Васька ушел, Ефрем остался один в огромном доме. Выпил таблетки. Боль отступила, и он обрадовался, почувствовав наконец облегчение. Нахлобучив фуражку, Ефрем вышел прогуляться перед сном. Он обошел усадьбу, посмотрел на крышу и сокрушенно покачал головой. Вокруг строения непроходимый бурьян, лебеда, хмель. Рамы в окнах потемнели и рассохлись от непогоды и старости.
– Ничего, глаза боятся, а руки сделают, – прошептал Ефрем. – Лишь бы ремонтировать было чем…
Как же раньше жил он одиночкой среди людей? Жил, жил, от страшных болей мучился, а в какую-то окаянную минуту сдался, ослаб душой и едва не застрелился.
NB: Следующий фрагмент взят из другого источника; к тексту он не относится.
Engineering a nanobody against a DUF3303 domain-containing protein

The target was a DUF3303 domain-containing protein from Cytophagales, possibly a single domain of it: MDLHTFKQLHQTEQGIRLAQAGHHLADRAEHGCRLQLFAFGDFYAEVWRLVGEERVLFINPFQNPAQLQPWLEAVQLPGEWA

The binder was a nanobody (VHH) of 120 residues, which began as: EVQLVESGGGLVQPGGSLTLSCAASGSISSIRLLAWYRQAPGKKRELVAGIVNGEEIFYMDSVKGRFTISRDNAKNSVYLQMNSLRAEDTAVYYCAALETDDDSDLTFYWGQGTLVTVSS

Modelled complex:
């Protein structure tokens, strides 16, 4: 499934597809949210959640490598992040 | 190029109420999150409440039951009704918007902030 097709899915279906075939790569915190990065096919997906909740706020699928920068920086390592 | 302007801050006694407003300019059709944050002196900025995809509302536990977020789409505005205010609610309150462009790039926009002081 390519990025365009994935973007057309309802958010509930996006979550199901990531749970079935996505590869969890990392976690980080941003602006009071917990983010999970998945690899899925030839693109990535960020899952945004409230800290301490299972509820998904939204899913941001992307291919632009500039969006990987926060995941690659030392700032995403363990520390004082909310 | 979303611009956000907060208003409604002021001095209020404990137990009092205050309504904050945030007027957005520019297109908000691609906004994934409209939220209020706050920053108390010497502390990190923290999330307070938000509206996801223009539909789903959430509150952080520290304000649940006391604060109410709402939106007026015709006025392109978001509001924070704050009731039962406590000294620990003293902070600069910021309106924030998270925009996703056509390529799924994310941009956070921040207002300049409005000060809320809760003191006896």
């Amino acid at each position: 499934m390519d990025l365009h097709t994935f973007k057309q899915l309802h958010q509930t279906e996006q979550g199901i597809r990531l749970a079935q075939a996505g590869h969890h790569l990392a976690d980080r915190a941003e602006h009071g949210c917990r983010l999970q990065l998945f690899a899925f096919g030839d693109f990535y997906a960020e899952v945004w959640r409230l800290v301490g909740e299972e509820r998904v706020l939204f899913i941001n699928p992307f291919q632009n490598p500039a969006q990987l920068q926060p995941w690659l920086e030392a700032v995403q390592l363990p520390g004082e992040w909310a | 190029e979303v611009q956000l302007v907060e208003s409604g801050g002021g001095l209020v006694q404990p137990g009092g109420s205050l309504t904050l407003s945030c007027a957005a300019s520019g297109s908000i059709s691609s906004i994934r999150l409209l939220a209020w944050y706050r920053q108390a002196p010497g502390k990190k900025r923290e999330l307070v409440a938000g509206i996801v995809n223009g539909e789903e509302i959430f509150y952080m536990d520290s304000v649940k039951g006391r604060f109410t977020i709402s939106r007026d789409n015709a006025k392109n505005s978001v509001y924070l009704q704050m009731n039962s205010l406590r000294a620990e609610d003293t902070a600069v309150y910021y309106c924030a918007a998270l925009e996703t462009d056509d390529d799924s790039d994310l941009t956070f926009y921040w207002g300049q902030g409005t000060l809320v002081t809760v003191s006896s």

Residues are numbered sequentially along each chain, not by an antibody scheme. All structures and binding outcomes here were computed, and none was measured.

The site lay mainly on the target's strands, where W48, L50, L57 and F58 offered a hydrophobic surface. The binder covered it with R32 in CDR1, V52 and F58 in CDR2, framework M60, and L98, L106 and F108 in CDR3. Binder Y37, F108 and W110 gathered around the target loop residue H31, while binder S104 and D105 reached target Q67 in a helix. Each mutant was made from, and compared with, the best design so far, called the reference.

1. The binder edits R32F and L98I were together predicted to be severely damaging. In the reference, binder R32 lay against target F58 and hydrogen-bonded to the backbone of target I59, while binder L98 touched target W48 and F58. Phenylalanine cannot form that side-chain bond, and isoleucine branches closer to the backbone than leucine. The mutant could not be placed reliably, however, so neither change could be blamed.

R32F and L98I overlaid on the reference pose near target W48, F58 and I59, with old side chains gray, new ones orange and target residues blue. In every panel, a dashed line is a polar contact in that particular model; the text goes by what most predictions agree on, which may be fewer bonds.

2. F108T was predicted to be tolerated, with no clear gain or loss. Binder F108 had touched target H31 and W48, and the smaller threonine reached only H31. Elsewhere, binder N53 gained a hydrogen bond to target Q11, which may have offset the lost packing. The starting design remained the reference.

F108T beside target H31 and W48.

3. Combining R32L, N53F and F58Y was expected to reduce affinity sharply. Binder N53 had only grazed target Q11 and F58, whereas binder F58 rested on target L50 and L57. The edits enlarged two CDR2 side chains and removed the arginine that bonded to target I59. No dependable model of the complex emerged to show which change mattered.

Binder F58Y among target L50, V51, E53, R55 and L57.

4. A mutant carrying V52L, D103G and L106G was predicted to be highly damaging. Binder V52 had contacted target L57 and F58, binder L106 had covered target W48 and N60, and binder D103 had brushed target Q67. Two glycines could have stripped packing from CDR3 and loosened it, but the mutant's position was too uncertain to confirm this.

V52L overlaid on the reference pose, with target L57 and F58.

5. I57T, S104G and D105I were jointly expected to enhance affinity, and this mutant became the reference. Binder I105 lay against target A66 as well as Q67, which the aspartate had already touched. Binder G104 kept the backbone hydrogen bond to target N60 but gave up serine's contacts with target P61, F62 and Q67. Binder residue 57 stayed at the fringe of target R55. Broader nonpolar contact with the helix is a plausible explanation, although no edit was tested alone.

Вспомнил мужчина слова своего спасителя, и теплая волна признательности растеклась по телу.
Вернувшись в усадьбу, Ефрем сразу же лег спать.
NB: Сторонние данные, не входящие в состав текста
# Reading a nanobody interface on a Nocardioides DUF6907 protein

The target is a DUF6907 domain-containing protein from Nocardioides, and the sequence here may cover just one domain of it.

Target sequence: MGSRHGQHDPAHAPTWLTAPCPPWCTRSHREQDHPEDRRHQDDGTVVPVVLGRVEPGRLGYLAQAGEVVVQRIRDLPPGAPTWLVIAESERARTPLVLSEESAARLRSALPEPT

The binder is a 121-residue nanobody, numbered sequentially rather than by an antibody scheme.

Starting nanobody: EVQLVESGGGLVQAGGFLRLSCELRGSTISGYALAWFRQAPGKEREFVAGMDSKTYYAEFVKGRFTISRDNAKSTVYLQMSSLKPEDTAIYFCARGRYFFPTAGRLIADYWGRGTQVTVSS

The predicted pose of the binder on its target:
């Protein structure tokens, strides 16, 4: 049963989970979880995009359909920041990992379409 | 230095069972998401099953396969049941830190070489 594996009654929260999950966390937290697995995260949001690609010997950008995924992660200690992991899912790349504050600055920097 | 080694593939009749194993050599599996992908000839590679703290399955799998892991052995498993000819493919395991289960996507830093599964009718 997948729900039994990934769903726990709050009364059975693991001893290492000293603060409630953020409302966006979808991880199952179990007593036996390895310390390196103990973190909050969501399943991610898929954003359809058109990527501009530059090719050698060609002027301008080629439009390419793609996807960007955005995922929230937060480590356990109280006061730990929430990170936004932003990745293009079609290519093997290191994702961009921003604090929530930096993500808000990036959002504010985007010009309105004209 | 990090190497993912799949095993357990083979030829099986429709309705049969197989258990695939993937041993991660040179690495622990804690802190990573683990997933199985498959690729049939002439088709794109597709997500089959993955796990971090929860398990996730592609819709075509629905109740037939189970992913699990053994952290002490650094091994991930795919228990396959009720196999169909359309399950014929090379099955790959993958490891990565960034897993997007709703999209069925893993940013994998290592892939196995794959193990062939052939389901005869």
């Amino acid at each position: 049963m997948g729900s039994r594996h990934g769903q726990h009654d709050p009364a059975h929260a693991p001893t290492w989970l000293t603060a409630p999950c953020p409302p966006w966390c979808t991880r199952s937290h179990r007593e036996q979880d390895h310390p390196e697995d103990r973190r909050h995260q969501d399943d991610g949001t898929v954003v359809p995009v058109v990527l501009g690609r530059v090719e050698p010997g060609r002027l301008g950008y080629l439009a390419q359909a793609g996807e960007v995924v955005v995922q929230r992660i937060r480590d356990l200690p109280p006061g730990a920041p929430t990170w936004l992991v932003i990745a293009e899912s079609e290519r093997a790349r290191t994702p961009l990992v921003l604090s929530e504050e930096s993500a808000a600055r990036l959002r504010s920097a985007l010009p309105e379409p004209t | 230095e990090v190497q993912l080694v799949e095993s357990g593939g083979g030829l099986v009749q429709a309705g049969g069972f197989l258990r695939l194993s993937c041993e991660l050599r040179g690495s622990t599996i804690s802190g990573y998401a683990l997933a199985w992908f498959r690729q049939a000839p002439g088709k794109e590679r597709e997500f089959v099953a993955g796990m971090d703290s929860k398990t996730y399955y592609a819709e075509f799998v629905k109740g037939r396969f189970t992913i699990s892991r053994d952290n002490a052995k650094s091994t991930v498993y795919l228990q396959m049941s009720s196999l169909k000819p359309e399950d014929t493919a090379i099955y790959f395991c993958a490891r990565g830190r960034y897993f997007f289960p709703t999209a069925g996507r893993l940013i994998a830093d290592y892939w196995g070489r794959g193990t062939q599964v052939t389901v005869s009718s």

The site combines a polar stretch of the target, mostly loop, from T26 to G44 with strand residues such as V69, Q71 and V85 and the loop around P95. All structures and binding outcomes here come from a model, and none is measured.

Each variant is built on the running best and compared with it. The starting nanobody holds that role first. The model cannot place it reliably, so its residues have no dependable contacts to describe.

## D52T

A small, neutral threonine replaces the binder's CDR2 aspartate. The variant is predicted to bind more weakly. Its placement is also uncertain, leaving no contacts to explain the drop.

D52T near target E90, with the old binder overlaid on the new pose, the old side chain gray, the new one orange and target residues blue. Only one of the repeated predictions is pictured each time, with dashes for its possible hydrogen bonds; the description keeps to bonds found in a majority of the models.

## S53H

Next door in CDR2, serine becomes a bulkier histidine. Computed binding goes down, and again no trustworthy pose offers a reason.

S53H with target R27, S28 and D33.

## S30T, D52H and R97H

Васька вернулся поздно ночью с женщиной, одетой как монашка. Спасенный лежал на кровати и громко храпел.
– Ты спишь? – крикнул Васька, склонившись над его головой.
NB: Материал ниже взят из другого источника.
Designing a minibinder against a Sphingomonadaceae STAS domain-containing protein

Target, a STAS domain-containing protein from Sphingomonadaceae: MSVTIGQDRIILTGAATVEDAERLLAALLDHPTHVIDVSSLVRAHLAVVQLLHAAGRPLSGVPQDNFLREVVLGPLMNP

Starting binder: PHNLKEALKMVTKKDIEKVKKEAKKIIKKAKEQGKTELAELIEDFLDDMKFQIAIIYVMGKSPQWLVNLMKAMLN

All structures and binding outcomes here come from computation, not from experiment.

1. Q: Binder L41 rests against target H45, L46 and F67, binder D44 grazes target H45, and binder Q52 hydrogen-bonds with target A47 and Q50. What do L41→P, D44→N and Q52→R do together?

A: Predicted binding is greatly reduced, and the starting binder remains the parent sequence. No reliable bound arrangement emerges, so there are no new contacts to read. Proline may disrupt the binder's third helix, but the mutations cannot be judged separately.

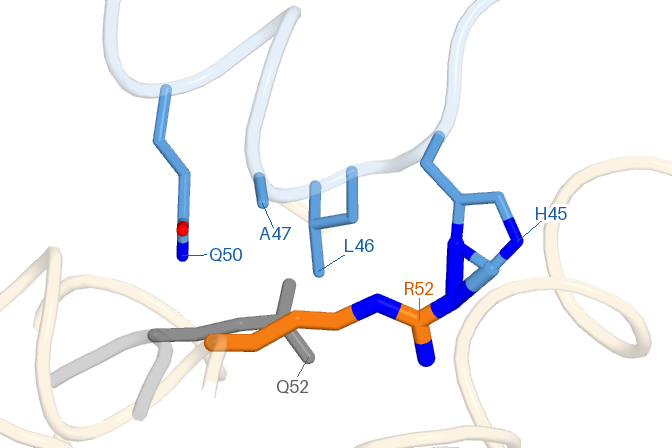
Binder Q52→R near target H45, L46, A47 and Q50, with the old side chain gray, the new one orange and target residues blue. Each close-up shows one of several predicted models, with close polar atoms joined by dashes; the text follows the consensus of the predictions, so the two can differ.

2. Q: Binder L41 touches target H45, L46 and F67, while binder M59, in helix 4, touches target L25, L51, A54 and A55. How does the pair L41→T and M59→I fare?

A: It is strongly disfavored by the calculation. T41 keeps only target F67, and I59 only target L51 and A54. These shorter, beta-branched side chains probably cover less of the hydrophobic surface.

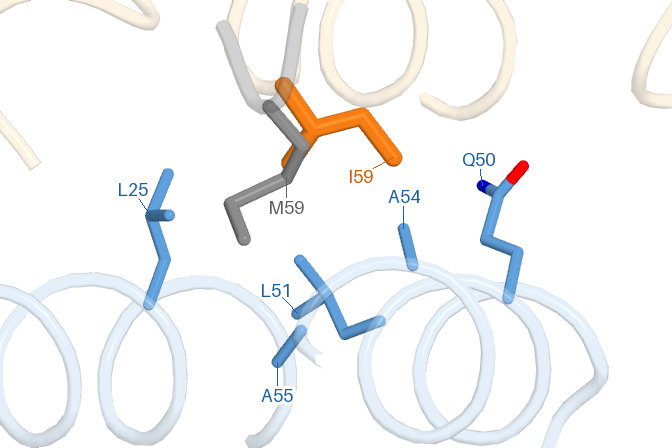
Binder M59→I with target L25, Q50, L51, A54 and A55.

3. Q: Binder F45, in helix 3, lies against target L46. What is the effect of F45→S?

В ответ молчание. Даже храп не утих.
– Так что, делом займемся? – спросил он «монашку».
– А чего тянуть, – ответила та ровным, чистым голосом. – Сам возьмешься или мне поручишь?
– Сам.
Васька повернулся к спящему и больно ткнул ему указательным пальцем между ребер. Ефрем не отреагировал.
– Так ты не против стать первым адептом, скажи? – заорал над спящим Носов.
Но и крик остался неуслышанным – будущий адепт даже не сменил позы, продолжая храпеть.
– Ты его хоть палкой лупи, не проснется, – тихо и зловеще прошептала Ваське в затылок женщина. – Будь уверен, он не почувствует ничего. Приступай давай….
– Кормчему без своего корабля никак нельзя! – прошептал Васька. – Так что не взыщи, Ефремушка…
Снотворное действовало безотказно. Васька с помощью монашки снял с Ефрема одежду, раздвинул ему ноги и взял в правую руку нож…
Степан Калачев пришел на работу рано.
Утро выдалось ясным, солнечным, всюду чувствовалось приближение весны. Грязь, лужи на улицах и тающий снег на крышах домов, мокрые деревья, с которых еще капало, – все напоминало о том, что лютые холода уже позади.
Начальник следственного отдела Горовой уже сидел за столом в своем кабинете. Вошедшего следователя Дмитрий Андреевич словно и не заметил, не поднял даже головы от бумаг. А когда Степан громко поздоровался, покосился на него исподлобья и угрюмо проворчал:
– Здравствуй, здравствуй, черт мордастый! – и снова уткнулся в разложенные по всему столу папки с уголовными делами.
– Так что, я пошел, Андреевич? – Степан не понял молчания начальника.
– Я тебе пойду, – рыкнул тот и кивнул на стул у окна. – Садись и жди, когда до тебя дойдет очередь.
Дверь открылась, и в кабинет заглянул молодой посыльный, в руках которого высилась целая пачка папок с уголовными делами.
– Сложи у стола на пол, – распорядился Горовой, окинув посыльного таким же хмурым взглядом, каковым встретил и Калачева. – Найди-ка Теплова и Бурматова и обоих сюда срочно.
– Слушаюсь, – ответил посыльный и, поправив на себе гимнастерку, суетливо вышел.